Options for Execution
Murderers who are executed are given an option of how they’d like to be executed (options vary by state), a luxury that wasn’t afforded by their victims. CHOICES MAY INCLUDE:
Lethal injection (81% since 1976)
Electrocution (16%)-9 states
Lethal Gas (1.1%)-Only available in Arizona, California, Missouri & Wyoming Hanging (0.3%)-Only available in Delaware, New Hampshire, & Washington Firing Squad (0.2%)-Only available in Idaho & Oklahoma

Capital Punishment as a Deterrent

Some authorities believe that increasing the number of executions will also increase the deterrence rate.

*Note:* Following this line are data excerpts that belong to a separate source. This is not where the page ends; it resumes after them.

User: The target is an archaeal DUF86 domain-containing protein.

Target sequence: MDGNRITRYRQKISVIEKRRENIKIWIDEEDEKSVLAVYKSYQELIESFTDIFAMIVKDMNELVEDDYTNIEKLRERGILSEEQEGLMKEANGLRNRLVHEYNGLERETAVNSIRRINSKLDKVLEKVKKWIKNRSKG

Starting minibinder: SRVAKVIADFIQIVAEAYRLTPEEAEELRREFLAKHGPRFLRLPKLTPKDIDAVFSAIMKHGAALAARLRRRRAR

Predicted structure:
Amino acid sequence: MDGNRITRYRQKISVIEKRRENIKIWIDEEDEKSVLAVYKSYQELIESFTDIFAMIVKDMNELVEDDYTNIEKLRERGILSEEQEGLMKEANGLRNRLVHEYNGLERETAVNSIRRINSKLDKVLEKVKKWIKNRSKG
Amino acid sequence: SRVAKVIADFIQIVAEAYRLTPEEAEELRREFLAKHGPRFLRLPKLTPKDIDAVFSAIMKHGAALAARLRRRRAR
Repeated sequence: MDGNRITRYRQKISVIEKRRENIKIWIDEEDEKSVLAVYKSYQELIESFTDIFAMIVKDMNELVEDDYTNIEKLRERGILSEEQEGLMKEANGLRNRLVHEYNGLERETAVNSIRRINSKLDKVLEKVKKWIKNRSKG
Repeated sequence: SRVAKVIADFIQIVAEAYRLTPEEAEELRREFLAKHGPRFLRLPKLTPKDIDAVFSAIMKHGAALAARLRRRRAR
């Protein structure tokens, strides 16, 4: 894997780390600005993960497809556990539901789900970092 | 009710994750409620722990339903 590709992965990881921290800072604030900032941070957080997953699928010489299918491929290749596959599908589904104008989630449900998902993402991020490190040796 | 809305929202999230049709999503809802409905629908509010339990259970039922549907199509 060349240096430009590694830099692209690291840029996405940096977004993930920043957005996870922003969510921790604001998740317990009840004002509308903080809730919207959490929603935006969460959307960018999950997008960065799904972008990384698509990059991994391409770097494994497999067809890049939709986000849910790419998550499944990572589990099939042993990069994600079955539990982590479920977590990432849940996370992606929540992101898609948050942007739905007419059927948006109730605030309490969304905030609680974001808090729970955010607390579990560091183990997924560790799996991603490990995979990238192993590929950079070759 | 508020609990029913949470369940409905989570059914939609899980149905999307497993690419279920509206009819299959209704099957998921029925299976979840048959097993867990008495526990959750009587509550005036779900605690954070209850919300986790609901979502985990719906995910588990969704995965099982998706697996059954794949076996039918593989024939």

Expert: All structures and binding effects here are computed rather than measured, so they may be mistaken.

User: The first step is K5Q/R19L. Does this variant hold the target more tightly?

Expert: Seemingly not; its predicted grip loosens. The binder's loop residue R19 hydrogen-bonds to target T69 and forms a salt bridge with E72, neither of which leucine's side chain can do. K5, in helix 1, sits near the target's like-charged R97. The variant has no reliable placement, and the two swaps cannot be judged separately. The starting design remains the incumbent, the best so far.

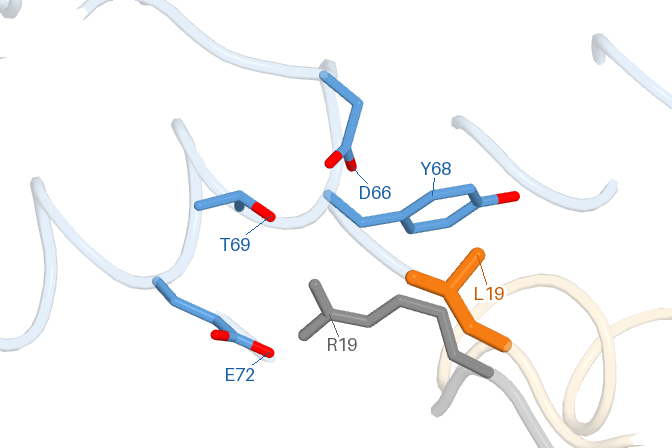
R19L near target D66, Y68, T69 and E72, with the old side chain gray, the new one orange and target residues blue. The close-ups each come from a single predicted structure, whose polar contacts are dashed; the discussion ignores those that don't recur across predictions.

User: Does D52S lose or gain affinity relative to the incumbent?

“Legal academics, such as Professors Cass Sunstein and Adrian Vermeule, both of the University of Chicago, find the new deterrence evidence “powerful” and “impressive.” They couple it with “many decades of reliable data about [capital punishment’s deterrent effects” as the “foundation” of their argument, which holds that since “capital punishment powerfully deters killings,” there is a moral imperative to aggressively prosecute capital crimes.” Most of the studies fail to account for incarceration rates or life sentences, factors that may drive down crime rates via deterrence or incapacitation; one study that does so finds no effects of execution and a significant effect of prison conditions on crime rates. Another report shows incarceration effects that dwarf the deterrent effects of execution.

Many also argue that these studies fail to show the influence of drug usage and drug epidemics have on the rates of crimes. These social factors have shown to be reliable indicators in crime rate fluctuations.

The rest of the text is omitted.